Moreover, SGLT2 inhibitors, although not first-line antihypertensives, have been integrated as add-on therapy in patients with coexisting diabetes or CKD, providing modest BP reduction (~5 mmHg) and significant renal protection.
Precision Hypertension Therapy: The Future Is Here
The integration of genomic profiling and AI-driven BP pattern analysis is expected to revolutionize personalized therapy. Trials such as HYPERGEN-25 are evaluating how specific polymorphisms (such as CYP11B2, ACE gene) can predict response to ACEi vs ARB therapy. Wearable BP monitors with continuous data collection and machine learning feedback now aid clinicians in adjusting therapy more precisely, especially in resistant hypertension cases.
First-line antihypertensive therapy in 2025 is no longer a one-size-fits-all decision.

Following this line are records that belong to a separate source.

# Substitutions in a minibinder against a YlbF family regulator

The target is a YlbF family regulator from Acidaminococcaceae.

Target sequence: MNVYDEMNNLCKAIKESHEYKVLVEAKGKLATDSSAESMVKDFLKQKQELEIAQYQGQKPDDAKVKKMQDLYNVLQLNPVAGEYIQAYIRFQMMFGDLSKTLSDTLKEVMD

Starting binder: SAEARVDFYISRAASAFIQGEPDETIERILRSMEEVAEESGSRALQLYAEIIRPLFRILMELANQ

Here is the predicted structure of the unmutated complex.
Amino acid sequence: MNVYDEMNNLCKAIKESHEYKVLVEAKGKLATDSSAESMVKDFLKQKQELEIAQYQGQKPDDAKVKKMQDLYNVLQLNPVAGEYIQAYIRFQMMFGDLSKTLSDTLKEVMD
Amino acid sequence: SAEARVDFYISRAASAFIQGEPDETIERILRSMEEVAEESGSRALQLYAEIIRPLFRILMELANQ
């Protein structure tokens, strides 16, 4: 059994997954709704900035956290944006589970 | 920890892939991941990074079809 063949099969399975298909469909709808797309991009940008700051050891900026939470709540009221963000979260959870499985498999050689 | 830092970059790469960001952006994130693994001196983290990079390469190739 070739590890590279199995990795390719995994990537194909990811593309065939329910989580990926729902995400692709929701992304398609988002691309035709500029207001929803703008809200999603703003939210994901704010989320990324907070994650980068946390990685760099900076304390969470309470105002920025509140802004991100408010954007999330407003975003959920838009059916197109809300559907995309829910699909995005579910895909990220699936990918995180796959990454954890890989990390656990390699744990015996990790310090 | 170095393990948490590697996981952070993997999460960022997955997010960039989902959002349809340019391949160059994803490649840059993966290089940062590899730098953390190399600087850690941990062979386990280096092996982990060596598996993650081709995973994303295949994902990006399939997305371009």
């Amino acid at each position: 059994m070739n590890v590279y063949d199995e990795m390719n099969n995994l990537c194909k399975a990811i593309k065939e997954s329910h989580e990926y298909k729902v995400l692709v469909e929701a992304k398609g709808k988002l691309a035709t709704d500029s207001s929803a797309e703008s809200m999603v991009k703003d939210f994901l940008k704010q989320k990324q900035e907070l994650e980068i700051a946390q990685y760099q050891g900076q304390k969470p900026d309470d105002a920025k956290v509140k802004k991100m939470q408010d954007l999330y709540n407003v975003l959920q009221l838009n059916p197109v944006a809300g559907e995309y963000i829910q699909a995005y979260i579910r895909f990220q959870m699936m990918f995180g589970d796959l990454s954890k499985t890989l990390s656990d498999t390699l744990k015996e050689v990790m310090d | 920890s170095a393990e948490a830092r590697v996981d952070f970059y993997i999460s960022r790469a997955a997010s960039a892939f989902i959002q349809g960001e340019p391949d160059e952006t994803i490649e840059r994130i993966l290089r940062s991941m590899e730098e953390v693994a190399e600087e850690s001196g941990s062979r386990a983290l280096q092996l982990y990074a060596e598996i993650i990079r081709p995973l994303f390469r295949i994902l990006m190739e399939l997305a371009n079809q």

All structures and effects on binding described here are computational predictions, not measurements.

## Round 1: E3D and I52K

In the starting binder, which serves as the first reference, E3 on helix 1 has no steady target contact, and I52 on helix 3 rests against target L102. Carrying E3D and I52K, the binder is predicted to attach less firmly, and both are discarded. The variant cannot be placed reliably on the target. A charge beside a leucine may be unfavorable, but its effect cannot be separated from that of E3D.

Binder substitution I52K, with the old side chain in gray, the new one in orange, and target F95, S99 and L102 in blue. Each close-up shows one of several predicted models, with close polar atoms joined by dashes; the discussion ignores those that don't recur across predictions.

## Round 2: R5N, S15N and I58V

As therapeutic classes evolve and comparative effectiveness research expands, individualized treatment based on clinical phenotype, ethnicity, comorbidities, and patient preference becomes paramount. The shift toward SPCs, preference for ARBs, and strategic use of pharmacogenomics reflects a mature, patient-centric approach to hypertension management.
The future of hypertension therapy lies not in discovering new drugs, but in harnessing existing treatments with greater precision and personalization.